- **Available data**:
◆ ◆ ◆ ◆ ◆ ◆ ◆

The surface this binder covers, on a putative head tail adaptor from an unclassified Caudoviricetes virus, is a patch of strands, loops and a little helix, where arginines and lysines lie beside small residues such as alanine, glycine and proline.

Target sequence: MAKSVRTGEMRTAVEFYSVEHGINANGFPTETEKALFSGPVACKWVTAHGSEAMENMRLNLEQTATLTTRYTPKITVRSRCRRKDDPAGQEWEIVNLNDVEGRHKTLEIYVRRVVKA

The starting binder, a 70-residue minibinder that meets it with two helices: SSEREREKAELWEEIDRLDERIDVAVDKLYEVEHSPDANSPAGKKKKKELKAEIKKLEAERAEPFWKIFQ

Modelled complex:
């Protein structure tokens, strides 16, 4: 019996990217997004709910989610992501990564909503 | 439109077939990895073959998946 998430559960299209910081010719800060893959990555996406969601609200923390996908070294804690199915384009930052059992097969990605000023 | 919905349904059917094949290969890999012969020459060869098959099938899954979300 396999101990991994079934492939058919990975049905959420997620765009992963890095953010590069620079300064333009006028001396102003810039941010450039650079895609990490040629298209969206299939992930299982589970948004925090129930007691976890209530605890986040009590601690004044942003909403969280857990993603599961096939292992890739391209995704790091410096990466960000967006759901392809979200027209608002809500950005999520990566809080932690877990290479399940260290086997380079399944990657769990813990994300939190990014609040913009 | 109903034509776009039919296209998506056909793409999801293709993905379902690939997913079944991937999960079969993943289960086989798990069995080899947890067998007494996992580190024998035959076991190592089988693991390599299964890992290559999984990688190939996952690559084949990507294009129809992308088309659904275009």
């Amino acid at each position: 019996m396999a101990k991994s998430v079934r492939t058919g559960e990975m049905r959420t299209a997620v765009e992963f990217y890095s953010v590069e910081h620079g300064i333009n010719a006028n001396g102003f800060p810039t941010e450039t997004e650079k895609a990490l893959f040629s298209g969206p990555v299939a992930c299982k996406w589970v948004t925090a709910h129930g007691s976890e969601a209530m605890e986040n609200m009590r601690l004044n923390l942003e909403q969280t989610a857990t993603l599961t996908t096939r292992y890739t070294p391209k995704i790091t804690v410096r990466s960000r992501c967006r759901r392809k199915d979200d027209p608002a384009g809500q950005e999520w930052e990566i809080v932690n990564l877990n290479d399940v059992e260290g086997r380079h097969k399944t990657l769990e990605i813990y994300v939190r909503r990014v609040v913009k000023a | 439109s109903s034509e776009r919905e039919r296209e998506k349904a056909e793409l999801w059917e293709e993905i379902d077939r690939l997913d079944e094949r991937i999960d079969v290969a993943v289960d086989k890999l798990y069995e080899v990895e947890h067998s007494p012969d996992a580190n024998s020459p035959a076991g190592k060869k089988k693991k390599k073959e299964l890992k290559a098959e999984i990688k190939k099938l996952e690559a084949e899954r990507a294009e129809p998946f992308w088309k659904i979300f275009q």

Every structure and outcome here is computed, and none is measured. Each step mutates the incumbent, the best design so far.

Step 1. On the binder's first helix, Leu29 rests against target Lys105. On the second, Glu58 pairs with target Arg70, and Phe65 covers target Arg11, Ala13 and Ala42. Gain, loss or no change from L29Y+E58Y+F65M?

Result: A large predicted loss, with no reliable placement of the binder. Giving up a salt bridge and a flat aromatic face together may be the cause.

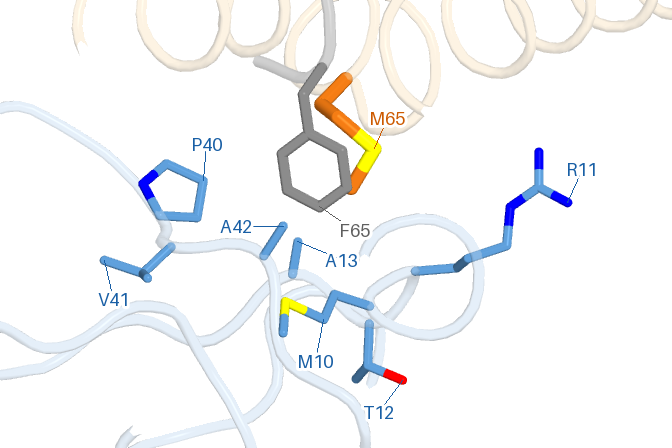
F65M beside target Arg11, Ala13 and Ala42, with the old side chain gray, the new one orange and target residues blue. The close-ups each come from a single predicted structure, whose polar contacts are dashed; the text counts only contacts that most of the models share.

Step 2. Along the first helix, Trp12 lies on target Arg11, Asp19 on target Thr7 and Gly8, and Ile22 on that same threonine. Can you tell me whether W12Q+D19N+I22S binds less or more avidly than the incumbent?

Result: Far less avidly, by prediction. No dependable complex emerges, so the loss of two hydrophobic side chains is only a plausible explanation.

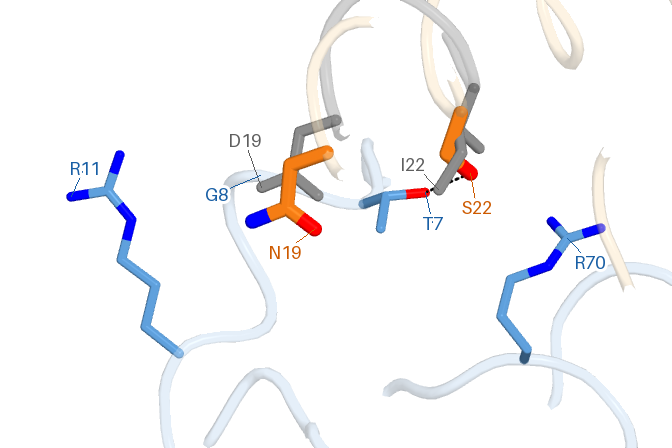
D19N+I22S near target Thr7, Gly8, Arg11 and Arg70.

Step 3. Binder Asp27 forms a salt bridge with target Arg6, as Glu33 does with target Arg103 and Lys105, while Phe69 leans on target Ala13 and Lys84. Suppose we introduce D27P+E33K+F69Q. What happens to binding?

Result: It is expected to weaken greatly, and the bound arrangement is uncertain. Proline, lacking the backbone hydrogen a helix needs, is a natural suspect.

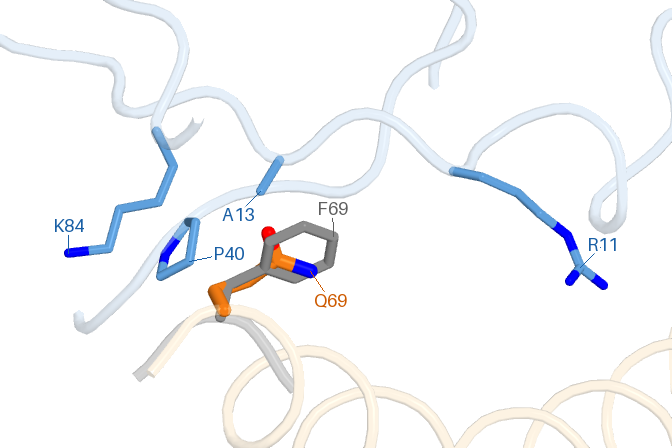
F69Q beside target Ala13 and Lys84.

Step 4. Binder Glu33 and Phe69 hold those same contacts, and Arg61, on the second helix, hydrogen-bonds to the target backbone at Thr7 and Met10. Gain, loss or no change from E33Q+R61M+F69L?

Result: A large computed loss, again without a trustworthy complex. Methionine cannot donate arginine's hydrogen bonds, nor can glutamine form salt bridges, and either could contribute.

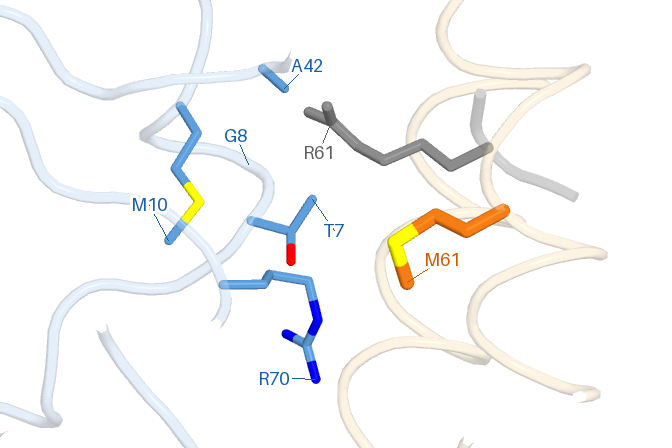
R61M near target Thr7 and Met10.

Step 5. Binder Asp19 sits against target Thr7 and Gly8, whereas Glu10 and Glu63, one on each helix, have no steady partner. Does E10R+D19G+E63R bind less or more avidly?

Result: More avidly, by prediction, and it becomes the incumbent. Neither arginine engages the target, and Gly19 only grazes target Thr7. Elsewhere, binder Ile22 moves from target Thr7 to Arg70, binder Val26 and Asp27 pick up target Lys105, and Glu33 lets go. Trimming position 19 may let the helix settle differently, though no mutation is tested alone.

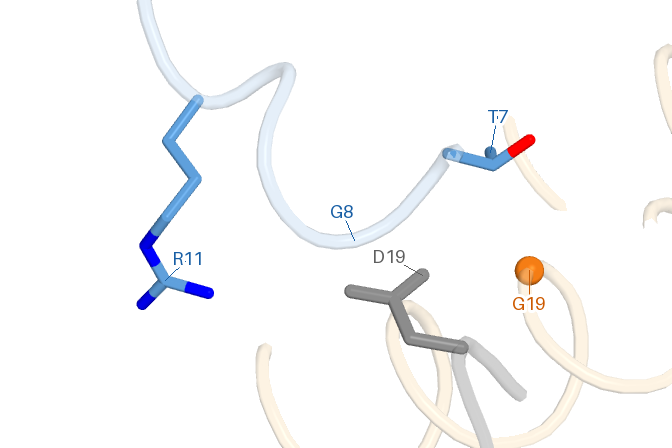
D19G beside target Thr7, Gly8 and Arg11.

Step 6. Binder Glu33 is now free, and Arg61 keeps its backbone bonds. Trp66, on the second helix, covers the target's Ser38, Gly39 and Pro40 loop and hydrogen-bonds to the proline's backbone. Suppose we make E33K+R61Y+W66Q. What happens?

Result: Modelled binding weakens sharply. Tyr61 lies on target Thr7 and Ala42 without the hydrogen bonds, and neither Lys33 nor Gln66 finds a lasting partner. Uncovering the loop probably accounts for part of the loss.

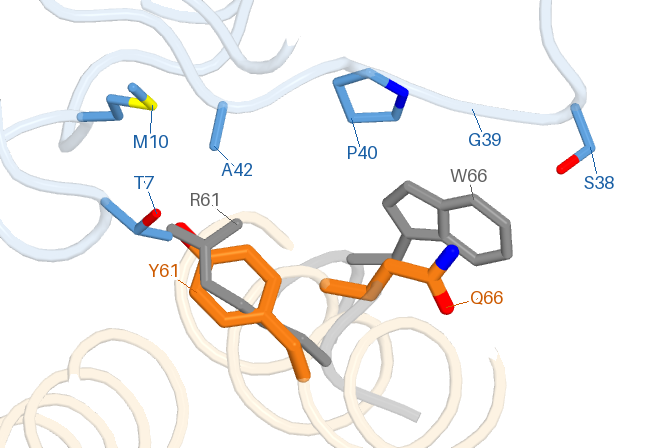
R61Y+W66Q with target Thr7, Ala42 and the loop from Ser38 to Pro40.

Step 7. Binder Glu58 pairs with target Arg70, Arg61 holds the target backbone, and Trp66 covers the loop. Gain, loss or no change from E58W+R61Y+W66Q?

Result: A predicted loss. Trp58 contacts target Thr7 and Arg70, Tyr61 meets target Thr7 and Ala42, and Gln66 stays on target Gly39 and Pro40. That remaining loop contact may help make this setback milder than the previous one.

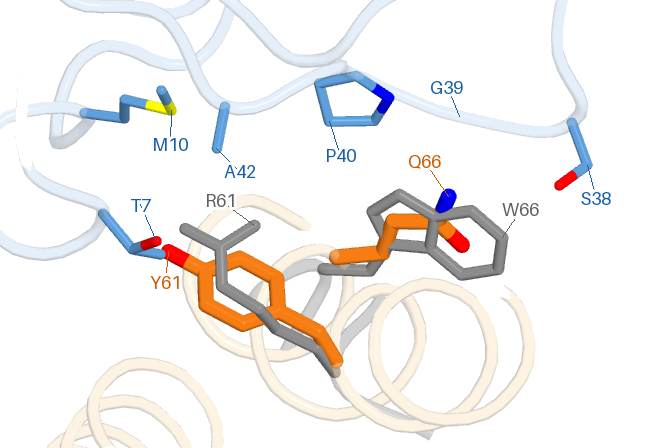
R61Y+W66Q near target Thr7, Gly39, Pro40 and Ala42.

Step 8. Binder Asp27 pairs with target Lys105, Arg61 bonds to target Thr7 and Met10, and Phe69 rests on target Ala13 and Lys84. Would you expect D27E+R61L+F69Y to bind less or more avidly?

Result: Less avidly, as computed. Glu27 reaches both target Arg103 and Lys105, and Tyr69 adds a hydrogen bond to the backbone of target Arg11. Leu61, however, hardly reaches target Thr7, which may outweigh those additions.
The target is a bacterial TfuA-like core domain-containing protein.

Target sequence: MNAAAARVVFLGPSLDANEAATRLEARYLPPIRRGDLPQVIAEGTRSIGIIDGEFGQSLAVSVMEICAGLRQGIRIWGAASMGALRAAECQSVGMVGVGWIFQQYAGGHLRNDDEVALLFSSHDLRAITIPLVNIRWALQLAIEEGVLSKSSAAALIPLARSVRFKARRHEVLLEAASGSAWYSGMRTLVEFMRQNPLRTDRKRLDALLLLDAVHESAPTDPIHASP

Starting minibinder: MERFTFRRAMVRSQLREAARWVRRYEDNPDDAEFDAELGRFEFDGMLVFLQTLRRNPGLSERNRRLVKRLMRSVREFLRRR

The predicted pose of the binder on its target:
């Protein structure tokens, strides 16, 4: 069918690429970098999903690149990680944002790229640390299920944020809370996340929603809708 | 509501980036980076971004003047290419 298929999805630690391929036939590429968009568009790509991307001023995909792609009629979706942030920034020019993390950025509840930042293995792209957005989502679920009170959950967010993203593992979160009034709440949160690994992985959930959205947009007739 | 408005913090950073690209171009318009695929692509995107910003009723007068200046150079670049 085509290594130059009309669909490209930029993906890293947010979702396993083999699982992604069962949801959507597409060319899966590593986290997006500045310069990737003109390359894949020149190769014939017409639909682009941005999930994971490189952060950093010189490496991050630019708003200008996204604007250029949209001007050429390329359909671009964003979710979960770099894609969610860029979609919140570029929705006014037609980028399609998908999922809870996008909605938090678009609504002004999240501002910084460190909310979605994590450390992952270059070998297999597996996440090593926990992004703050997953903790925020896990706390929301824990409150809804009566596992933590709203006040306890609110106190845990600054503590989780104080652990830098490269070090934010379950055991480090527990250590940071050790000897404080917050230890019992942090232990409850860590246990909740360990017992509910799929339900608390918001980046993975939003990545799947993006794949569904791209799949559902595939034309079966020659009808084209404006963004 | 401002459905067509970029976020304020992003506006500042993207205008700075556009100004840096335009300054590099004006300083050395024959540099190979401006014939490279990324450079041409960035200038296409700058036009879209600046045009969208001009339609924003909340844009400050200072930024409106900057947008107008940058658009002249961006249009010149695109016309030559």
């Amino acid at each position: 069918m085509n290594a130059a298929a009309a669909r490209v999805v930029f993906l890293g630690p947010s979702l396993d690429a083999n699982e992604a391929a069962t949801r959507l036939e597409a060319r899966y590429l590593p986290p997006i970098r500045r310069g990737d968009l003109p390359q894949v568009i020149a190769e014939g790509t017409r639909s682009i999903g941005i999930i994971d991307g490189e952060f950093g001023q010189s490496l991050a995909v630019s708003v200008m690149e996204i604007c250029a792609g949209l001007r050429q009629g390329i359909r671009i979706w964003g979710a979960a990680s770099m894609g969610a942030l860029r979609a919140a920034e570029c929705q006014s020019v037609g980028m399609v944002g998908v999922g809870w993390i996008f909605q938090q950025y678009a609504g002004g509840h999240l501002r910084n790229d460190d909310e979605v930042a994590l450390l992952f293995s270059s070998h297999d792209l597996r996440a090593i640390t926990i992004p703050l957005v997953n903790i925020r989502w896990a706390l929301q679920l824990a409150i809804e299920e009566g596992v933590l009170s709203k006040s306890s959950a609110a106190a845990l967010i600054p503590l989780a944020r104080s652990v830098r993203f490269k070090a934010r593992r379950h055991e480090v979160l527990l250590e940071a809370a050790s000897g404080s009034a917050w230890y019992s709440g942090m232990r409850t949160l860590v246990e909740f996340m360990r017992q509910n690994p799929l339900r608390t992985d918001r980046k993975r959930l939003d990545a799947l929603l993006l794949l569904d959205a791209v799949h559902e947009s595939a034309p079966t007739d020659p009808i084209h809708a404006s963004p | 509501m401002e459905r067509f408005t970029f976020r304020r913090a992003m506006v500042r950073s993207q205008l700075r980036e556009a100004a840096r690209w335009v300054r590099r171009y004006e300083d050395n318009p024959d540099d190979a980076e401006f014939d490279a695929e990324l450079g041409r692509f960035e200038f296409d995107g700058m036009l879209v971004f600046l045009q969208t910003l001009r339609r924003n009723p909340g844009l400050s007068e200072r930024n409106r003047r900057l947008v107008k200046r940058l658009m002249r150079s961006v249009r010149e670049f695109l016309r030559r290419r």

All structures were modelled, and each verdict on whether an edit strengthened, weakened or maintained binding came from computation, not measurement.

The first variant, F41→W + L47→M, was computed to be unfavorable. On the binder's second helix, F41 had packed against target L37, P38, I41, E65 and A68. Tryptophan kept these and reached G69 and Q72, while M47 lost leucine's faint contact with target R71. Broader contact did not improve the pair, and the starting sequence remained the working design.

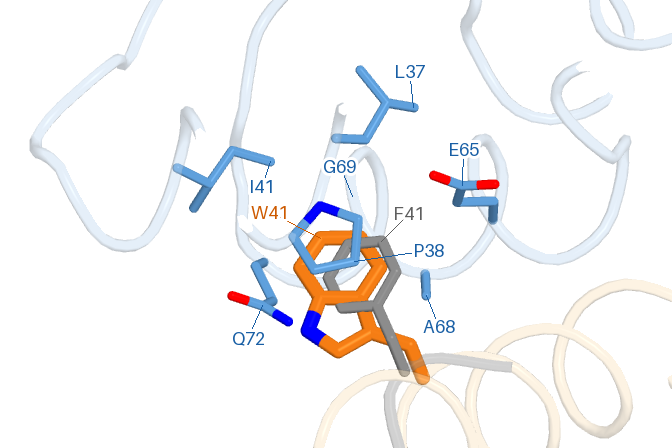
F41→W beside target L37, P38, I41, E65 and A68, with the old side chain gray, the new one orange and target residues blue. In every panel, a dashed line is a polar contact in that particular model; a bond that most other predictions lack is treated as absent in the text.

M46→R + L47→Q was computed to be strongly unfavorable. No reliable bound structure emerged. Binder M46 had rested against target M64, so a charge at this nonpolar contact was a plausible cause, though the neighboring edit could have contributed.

◆ ◆ ◆ ◆ ◆ ◆ ◆

Reproduce, word for word, only the lines in the records above from the line with "R61M near target Thr7 and Met10." through the line with "Result: Less avidly, as", including both ends; omit the pictures.

- **Response**:
R61M near target Thr7 and Met10.

Step 5. Binder Asp19 sits against target Thr7 and Gly8, whereas Glu10 and Glu63, one on each helix, have no steady partner. Does E10R+D19G+E63R bind less or more avidly?

Result: More avidly, by prediction, and it becomes the incumbent. Neither arginine engages the target, and Gly19 only grazes target Thr7. Elsewhere, binder Ile22 moves from target Thr7 to Arg70, binder Val26 and Asp27 pick up target Lys105, and Glu33 lets go. Trimming position 19 may let the helix settle differently, though no mutation is tested alone.

D19G beside target Thr7, Gly8 and Arg11.

Step 6. Binder Glu33 is now free, and Arg61 keeps its backbone bonds. Trp66, on the second helix, covers the target's Ser38, Gly39 and Pro40 loop and hydrogen-bonds to the proline's backbone. Suppose we make E33K+R61Y+W66Q. What happens?

Result: Modelled binding weakens sharply. Tyr61 lies on target Thr7 and Ala42 without the hydrogen bonds, and neither Lys33 nor Gln66 finds a lasting partner. Uncovering the loop probably accounts for part of the loss.

R61Y+W66Q with target Thr7, Ala42 and the loop from Ser38 to Pro40.

Step 7. Binder Glu58 pairs with target Arg70, Arg61 holds the target backbone, and Trp66 covers the loop. Gain, loss or no change from E58W+R61Y+W66Q?

Result: A predicted loss. Trp58 contacts target Thr7 and Arg70, Tyr61 meets target Thr7 and Ala42, and Gln66 stays on target Gly39 and Pro40. That remaining loop contact may help make this setback milder than the previous one.

R61Y+W66Q near target Thr7, Gly39, Pro40 and Ala42.

Step 8. Binder Asp27 pairs with target Lys105, Arg61 bonds to target Thr7 and Met10, and Phe69 rests on target Ala13 and Lys84. Would you expect D27E+R61L+F69Y to bind less or more avidly?

Result: Less avidly, as computed. Glu27 reaches both target Arg103 and Lys105, and Tyr69 adds a hydrogen bond to the backbone of target Arg11. Leu61, however, hardly reaches target Thr7, which may outweigh those additions.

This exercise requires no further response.